=== GOAL OF THE EXERCISE ===
Find the lines of data that contain the string "lacked", then list them.
(MATERIAL TO PROCESS)
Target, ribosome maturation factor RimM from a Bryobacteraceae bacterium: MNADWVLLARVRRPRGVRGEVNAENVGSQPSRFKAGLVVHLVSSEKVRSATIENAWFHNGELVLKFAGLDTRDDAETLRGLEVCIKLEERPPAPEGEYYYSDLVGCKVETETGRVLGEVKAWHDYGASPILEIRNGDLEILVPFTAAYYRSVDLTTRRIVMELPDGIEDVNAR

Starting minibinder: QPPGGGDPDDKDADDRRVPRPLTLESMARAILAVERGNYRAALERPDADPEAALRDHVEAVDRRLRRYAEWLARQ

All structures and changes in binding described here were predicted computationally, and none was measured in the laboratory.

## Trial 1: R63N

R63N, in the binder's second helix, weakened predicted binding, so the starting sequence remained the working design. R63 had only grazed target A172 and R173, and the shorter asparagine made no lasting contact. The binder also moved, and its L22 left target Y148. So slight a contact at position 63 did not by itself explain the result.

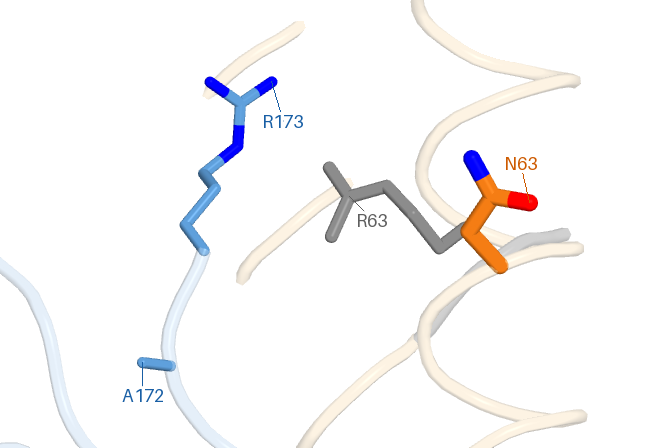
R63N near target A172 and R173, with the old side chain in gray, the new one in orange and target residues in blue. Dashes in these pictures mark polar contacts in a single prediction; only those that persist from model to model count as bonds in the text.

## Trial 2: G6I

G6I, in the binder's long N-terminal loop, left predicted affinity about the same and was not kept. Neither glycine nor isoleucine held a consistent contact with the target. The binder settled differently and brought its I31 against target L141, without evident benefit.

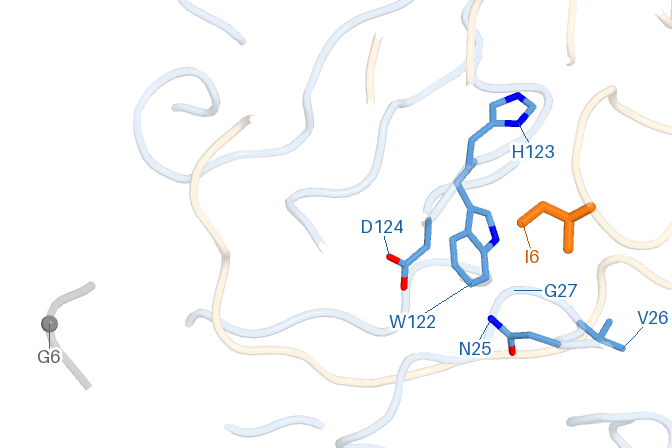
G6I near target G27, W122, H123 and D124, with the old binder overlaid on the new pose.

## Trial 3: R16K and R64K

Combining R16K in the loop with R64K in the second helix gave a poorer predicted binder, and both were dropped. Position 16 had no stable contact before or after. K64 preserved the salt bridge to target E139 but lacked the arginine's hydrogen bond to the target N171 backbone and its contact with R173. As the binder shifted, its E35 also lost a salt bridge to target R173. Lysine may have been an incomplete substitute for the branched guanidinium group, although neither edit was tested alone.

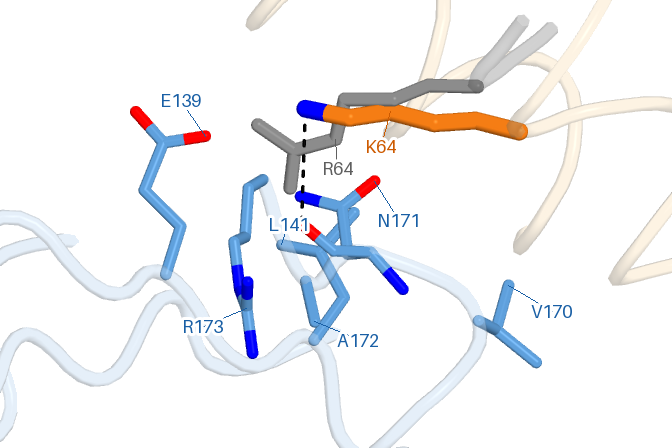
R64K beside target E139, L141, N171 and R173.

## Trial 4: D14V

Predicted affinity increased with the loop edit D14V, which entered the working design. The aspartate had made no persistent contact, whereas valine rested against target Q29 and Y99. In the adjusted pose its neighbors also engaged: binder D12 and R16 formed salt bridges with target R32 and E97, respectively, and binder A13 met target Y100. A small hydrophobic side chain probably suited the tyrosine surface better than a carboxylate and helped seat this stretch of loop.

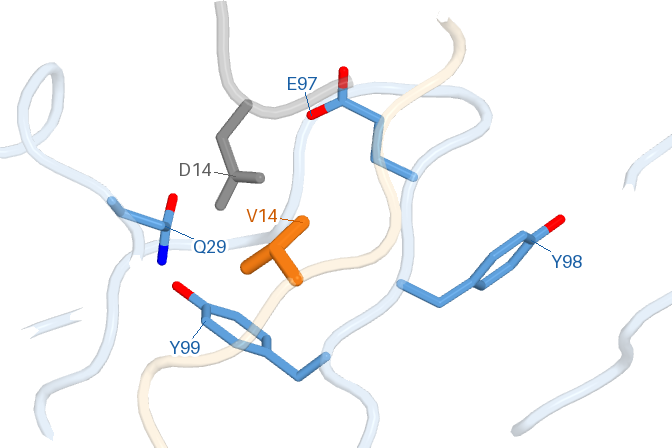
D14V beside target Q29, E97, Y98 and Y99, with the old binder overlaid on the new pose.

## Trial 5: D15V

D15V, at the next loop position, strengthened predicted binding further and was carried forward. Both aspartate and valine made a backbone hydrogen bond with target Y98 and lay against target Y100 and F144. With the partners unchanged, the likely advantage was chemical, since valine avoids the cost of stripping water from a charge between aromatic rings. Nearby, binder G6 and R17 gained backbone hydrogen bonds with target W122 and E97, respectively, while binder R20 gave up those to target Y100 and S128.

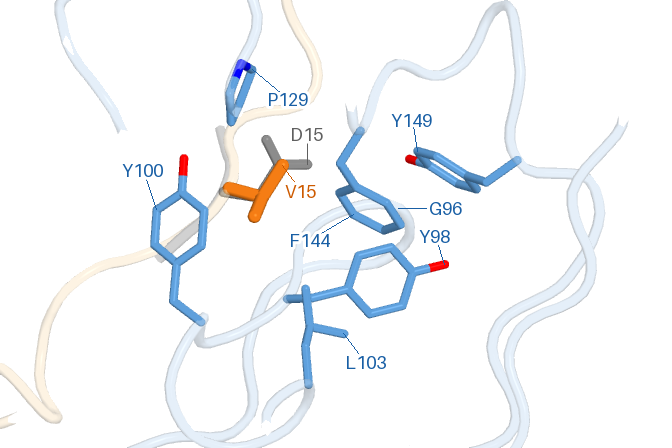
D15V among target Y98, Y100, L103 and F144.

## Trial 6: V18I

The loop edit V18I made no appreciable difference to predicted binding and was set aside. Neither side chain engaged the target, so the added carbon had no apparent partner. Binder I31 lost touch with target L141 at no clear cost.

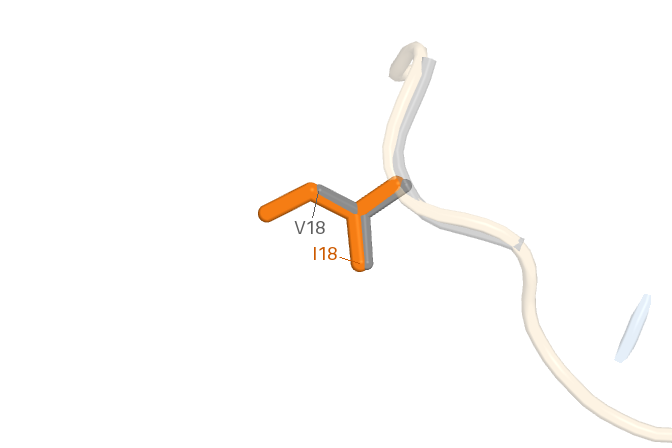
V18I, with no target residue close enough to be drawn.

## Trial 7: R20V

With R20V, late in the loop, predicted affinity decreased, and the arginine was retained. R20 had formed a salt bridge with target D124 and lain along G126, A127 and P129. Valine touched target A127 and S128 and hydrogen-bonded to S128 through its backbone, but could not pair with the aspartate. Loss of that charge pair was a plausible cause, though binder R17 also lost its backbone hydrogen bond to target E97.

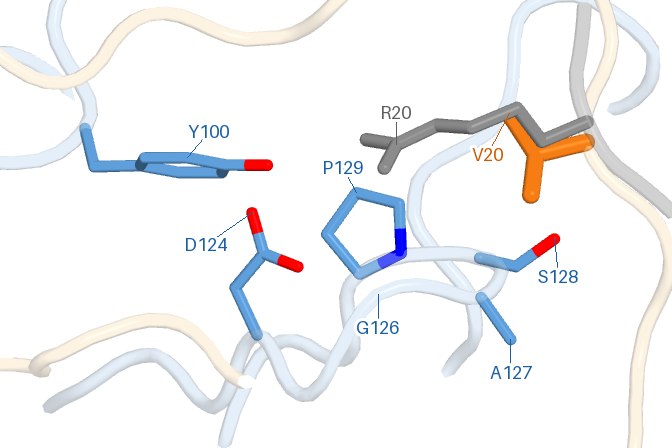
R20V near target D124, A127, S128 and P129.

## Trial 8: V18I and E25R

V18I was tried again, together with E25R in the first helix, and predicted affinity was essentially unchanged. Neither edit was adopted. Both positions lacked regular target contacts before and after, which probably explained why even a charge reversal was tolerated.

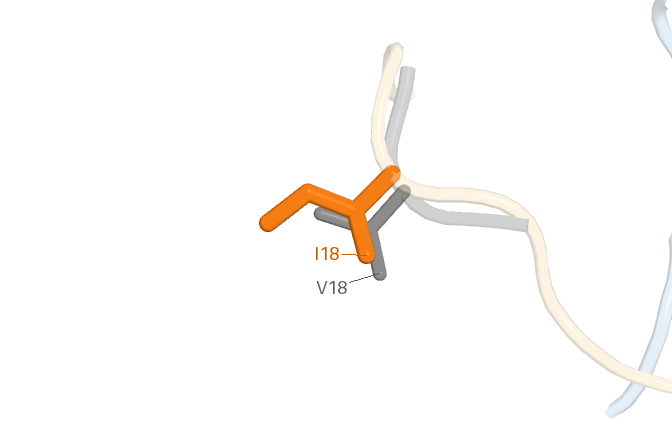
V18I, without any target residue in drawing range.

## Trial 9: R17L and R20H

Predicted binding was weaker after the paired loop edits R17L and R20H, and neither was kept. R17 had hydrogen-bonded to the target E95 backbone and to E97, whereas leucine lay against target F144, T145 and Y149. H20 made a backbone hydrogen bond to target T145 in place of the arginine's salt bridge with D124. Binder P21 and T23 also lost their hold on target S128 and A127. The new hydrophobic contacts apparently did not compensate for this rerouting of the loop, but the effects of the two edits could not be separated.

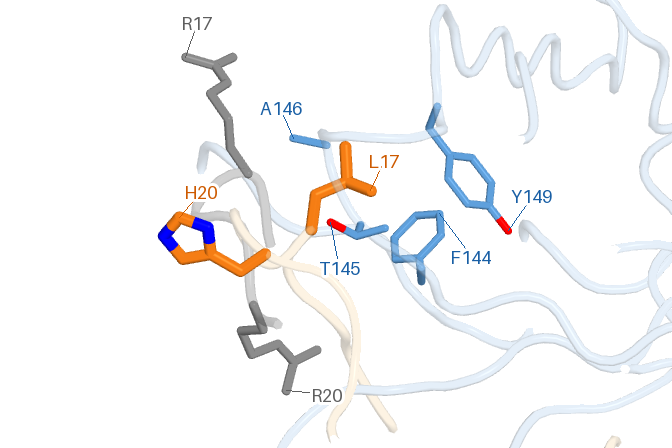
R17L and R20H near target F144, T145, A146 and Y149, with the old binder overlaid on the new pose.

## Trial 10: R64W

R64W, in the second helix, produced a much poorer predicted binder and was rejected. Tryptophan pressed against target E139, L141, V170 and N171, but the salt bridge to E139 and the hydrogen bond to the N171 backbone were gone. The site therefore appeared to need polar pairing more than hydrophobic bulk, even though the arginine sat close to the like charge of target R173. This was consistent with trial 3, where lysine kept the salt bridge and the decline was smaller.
(End MATERIAL TO PROCESS)
=== SOLUTION BELOW ===
Combining R16K in the loop with R64K in the second helix gave a poorer predicted binder, and both were dropped. Position 16 had no stable contact before or after. K64 preserved the salt bridge to target E139 but lacked the arginine's hydrogen bond to the target N171 backbone and its contact with R173. As the binder shifted, its E35 also lost a salt bridge to target R173. Lysine may have been an incomplete substitute for the branched guanidinium group, although neither edit was tested alone.
V18I was tried again, together with E25R in the first helix, and predicted affinity was essentially unchanged. Neither edit was adopted. Both positions lacked regular target contacts before and after, which probably explained why even a charge reversal was tolerated.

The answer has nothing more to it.